Walt Disney (NYSE:DIS – Get Free Report) last released its earnings results on Monday, February 2nd. The entertainment giant reported $1.63 earnings per share for the quarter, beating the consensus estimate of $1.57 by $0.06. The company had revenue of $25.98 billion for the quarter, compared to analysts’ expectations of $25.54 billion. Walt Disney had a return on equity of 8.90% and a net margin of 12.80%.The business’s revenue for the quarter was up 5.2% on a year-over-year basis. During the same quarter in the previous year, the business posted $1.40 EPS. As a group, analysts expect that The Walt Disney Company will post 5.47 EPS for the current fiscal year.
Walt Disney Profile
The Walt Disney Company (NYSE: DIS), commonly known as Disney, is a diversified global entertainment and media conglomerate headquartered in Burbank, California. Founded in 1923 by Walt and Roy O. Disney, the company grew from an animation studio into a multi‑national entertainment enterprise known for iconic intellectual property and family‑oriented storytelling.

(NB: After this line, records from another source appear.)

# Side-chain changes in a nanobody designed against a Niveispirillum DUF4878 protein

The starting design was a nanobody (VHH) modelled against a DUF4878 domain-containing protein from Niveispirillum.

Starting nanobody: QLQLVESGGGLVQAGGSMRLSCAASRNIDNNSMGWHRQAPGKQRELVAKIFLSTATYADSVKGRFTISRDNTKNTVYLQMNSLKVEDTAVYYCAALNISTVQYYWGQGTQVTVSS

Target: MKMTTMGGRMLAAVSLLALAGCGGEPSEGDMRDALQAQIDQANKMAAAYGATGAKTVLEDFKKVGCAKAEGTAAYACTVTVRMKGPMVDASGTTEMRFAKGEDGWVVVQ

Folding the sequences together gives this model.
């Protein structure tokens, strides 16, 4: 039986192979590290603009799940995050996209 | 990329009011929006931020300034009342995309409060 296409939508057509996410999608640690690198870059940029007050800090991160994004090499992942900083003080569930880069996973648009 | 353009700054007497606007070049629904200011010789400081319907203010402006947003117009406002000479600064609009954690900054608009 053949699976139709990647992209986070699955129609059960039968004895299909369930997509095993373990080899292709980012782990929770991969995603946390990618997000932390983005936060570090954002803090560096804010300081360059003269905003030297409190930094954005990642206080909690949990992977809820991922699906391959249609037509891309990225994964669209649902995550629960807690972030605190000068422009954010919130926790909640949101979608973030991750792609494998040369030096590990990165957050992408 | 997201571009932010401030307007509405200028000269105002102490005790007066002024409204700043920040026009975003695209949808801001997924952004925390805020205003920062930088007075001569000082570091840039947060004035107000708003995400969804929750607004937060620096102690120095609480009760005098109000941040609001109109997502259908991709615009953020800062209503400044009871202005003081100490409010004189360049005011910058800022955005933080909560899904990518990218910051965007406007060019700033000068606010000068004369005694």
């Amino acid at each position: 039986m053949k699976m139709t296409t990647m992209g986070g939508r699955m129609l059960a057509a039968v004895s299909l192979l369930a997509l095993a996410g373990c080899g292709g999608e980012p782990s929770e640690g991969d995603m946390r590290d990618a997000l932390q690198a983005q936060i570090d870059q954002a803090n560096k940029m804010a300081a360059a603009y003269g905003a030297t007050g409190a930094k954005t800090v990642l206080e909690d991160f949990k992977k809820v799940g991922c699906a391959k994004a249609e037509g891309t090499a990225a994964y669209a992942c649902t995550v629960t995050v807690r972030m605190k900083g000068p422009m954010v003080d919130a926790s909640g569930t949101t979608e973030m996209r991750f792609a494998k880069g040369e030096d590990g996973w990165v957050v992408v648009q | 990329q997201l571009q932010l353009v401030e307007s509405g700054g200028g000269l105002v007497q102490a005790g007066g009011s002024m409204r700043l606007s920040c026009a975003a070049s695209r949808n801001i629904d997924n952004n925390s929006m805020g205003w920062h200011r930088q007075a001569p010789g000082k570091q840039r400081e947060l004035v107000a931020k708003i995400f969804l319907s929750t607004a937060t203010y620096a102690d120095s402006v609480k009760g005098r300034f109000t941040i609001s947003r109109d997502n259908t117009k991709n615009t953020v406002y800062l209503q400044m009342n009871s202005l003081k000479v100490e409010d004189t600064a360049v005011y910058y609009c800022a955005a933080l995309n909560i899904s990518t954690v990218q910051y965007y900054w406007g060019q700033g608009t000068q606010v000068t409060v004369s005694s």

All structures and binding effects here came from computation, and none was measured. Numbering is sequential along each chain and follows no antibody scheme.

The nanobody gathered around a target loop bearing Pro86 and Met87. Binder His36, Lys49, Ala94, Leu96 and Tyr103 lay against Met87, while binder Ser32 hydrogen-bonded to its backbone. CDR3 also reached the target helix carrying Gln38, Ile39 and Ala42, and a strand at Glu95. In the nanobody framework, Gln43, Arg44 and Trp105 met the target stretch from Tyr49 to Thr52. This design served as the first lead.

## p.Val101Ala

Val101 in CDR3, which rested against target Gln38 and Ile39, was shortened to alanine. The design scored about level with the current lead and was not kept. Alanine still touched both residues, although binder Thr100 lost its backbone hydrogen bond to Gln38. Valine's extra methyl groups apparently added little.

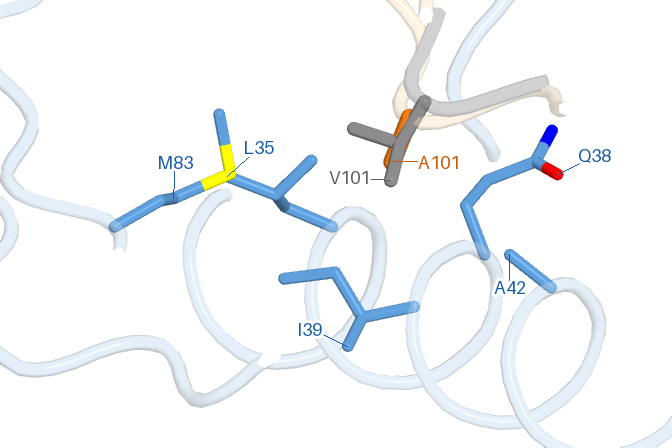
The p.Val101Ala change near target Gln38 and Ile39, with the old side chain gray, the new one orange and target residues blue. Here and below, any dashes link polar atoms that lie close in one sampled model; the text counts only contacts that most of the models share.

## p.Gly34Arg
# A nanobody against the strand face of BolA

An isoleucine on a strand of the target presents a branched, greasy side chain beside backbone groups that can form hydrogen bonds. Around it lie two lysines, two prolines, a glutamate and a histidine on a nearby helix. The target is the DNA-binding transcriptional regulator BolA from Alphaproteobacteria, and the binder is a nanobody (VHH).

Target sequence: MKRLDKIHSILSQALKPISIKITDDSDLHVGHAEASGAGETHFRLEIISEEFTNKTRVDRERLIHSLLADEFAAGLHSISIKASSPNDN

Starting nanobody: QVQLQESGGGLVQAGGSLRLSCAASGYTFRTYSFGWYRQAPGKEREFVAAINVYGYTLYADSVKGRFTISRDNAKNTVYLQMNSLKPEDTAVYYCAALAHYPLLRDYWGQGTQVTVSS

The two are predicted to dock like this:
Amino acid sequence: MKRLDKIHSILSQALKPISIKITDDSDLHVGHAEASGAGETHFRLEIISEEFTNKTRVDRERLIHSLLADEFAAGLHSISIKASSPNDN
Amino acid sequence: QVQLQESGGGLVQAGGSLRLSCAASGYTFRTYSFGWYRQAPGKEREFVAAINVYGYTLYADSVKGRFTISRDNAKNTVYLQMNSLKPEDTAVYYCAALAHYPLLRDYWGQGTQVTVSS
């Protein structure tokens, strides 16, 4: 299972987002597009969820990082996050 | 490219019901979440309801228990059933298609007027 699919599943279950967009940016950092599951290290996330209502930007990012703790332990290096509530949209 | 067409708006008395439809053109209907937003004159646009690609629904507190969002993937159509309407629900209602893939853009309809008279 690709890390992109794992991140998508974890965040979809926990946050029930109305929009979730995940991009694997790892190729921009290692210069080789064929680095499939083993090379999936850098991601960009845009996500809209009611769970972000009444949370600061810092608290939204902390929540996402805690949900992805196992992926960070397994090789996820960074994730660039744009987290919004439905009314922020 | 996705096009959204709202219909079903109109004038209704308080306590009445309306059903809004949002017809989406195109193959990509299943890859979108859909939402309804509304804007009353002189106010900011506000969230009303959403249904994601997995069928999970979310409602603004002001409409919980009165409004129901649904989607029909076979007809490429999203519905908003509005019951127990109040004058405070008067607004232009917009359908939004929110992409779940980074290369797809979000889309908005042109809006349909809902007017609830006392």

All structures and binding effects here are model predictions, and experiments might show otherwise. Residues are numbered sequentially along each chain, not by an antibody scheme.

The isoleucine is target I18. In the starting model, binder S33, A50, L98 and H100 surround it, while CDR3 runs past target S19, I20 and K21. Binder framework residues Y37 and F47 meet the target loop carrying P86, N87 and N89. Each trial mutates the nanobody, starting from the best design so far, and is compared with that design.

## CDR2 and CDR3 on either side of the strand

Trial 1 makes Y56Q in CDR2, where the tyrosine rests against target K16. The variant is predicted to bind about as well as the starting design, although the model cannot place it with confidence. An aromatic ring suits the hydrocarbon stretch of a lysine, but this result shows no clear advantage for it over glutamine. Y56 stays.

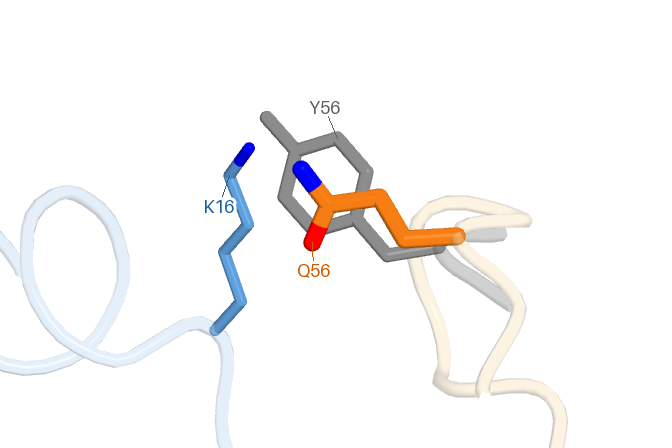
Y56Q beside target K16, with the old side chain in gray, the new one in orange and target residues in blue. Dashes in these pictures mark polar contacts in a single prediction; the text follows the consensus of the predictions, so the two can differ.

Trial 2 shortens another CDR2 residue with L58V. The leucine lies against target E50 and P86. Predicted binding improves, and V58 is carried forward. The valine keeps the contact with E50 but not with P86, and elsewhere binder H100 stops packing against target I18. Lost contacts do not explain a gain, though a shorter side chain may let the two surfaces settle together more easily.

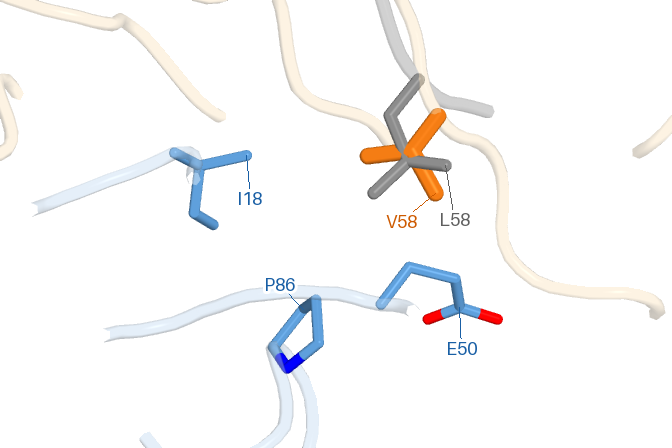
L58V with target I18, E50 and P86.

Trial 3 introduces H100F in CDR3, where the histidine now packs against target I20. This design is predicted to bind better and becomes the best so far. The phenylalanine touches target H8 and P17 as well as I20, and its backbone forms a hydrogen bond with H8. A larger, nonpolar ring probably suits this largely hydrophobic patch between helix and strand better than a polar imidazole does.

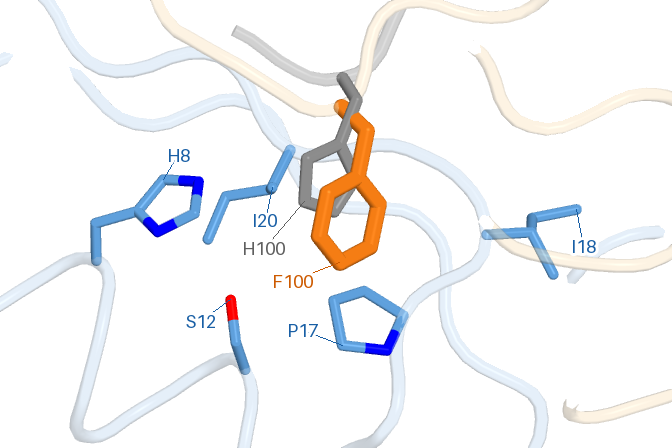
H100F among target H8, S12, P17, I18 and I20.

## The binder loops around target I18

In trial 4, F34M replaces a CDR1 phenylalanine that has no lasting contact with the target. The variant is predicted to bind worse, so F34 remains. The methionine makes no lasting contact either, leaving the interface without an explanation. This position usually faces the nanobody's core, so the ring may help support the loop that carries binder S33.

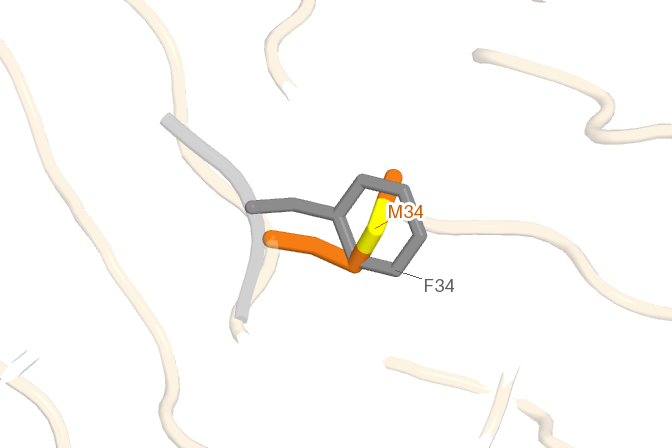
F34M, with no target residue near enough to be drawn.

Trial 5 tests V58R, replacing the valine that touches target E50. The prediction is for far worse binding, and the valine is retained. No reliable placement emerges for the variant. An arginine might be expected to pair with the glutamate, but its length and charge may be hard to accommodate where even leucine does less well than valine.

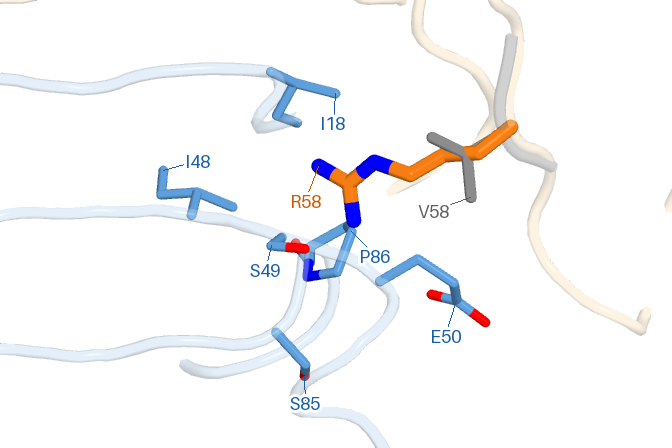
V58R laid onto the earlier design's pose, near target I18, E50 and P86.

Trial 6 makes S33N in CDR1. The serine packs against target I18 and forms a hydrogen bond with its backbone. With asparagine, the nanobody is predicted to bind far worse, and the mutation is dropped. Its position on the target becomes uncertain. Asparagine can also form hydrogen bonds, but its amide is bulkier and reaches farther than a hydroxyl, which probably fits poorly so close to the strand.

Disney’s operations span film and television production, streaming services, theme parks and resorts, consumer products, and live entertainment.
On the content side, Disney produces and distributes feature films and television programming through a portfolio of studios and labels that includes Walt Disney Pictures, Pixar, Marvel Studios, Lucasfilm and 20th Century Studios, along with broadcast and cable networks such as ABC, FX and National Geographic.